━━━━━ Information given
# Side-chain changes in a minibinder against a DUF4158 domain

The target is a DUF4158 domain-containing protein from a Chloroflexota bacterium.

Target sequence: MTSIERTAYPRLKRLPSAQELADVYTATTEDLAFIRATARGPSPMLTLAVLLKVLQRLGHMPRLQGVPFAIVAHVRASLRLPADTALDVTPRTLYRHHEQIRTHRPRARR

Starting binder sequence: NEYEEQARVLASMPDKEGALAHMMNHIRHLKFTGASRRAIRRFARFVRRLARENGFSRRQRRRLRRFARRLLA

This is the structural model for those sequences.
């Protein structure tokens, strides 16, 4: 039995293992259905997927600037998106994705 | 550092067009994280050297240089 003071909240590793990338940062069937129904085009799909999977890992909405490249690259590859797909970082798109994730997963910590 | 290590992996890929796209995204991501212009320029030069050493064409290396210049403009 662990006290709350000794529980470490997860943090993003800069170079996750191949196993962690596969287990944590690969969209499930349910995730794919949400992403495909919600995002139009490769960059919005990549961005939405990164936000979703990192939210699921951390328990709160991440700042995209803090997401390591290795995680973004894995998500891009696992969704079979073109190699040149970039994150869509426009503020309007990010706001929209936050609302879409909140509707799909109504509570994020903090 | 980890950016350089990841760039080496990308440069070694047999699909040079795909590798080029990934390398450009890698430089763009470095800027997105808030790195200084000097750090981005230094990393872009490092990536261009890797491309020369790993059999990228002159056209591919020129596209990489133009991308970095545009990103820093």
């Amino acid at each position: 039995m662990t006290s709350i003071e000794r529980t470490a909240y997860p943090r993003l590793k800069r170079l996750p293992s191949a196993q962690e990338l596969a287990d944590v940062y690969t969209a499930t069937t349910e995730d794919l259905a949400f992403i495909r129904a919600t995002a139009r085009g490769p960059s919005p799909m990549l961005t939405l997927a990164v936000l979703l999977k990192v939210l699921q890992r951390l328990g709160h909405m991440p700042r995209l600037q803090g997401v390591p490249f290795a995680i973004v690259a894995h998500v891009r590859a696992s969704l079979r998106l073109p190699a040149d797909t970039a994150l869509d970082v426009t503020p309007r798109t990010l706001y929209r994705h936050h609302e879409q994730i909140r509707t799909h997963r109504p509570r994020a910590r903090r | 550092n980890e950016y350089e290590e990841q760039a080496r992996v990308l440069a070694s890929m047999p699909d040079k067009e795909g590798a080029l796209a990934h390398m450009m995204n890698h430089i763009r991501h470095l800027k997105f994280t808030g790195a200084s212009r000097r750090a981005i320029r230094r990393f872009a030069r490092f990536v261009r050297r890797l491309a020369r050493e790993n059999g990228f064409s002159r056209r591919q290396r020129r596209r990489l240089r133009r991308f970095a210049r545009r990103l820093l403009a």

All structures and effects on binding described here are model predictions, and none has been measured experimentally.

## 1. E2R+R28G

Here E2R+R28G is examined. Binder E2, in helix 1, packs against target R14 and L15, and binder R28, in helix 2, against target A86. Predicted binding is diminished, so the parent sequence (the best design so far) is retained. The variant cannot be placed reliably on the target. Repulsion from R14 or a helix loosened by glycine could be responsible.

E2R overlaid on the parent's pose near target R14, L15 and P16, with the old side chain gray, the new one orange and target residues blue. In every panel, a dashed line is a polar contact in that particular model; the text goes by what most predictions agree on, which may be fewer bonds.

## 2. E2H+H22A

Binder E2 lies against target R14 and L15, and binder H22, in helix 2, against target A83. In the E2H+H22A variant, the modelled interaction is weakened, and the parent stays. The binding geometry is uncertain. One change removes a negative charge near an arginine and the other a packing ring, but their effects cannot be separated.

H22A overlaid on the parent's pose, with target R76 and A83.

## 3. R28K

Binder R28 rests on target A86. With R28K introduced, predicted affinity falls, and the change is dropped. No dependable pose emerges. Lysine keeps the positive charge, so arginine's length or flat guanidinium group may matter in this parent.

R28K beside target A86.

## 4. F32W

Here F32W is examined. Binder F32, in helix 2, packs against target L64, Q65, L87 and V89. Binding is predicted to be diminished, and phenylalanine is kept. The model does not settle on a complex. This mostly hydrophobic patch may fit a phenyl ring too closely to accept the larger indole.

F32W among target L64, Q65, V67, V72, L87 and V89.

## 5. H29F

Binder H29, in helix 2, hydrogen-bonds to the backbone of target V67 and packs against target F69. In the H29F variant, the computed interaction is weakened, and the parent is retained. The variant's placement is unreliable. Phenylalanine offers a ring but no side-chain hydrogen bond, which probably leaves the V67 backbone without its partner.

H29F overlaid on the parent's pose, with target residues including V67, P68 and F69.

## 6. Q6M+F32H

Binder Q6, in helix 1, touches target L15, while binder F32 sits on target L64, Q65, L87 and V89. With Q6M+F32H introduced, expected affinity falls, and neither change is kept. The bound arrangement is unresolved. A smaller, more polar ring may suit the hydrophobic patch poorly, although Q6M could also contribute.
━━━━━━━━━━
━━━━━ Information given
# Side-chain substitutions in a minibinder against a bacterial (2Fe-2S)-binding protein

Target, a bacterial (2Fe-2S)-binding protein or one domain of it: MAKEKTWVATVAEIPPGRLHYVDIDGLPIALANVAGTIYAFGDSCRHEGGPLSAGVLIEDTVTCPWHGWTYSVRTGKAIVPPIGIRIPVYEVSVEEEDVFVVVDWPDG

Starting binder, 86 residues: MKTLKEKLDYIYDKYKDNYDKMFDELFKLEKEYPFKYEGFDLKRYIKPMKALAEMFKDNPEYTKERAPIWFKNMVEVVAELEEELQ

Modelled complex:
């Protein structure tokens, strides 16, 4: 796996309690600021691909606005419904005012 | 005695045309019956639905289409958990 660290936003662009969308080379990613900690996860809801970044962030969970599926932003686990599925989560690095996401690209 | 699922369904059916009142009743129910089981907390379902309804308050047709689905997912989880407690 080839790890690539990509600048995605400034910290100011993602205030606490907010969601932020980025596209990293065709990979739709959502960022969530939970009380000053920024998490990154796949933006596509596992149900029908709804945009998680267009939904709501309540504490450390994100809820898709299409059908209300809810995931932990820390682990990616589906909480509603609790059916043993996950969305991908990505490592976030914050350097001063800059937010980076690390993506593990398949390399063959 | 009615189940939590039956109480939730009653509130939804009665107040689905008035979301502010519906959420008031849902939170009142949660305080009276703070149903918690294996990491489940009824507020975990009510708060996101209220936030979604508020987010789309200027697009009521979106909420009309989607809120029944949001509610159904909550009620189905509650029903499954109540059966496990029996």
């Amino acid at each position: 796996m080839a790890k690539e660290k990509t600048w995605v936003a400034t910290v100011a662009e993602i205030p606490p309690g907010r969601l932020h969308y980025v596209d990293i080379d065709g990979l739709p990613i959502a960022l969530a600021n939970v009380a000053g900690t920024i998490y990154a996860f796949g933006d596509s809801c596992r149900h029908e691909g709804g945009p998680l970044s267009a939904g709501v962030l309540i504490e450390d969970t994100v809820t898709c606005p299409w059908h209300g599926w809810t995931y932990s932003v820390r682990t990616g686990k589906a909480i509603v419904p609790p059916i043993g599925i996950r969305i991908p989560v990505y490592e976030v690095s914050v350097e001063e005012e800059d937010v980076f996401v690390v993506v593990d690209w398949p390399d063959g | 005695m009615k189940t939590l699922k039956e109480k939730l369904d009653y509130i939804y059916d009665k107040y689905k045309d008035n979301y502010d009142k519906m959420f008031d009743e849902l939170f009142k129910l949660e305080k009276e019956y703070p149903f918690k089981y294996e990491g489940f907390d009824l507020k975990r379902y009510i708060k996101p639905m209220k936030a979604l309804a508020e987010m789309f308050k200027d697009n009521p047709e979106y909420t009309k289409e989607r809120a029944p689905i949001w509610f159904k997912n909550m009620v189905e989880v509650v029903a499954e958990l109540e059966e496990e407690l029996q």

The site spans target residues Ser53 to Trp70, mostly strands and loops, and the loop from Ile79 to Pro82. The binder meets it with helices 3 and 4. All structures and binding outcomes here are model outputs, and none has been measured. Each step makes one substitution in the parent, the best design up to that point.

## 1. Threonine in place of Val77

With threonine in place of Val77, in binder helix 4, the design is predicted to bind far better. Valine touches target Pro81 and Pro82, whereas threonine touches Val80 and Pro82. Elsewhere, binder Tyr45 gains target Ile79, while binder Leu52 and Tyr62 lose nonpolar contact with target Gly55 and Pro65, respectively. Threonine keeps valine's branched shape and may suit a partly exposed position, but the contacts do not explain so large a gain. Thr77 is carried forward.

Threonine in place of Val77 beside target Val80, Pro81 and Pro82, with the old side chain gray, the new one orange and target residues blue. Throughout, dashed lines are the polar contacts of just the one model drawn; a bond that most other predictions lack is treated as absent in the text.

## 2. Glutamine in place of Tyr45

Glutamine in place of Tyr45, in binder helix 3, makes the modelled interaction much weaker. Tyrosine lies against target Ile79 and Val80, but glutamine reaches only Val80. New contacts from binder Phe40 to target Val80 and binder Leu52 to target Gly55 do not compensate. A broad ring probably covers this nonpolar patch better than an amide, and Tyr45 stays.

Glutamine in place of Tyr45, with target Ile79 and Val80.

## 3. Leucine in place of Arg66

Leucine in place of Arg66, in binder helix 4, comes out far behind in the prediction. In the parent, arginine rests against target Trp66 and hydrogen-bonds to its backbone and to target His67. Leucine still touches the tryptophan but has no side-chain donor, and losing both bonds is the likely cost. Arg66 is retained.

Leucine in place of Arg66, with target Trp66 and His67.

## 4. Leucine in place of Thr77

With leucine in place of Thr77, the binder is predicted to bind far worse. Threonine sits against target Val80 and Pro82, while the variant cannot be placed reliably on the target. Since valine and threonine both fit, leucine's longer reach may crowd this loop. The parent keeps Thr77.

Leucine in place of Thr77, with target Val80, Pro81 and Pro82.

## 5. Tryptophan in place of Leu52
━━━━━━━━━━
Please copy each line of the material that has the string "probably" somewhere in it.

Binder H29, in helix 2, hydrogen-bonds to the backbone of target V67 and packs against target F69. In the H29F variant, the computed interaction is weakened, and the parent is retained. The variant's placement is unreliable. Phenylalanine offers a ring but no side-chain hydrogen bond, which probably leaves the V67 backbone without its partner.
Glutamine in place of Tyr45, in binder helix 3, makes the modelled interaction much weaker. Tyrosine lies against target Ile79 and Val80, but glutamine reaches only Val80. New contacts from binder Phe40 to target Val80 and binder Leu52 to target Gly55 do not compensate. A broad ring probably covers this nonpolar patch better than an amide, and Tyr45 stays.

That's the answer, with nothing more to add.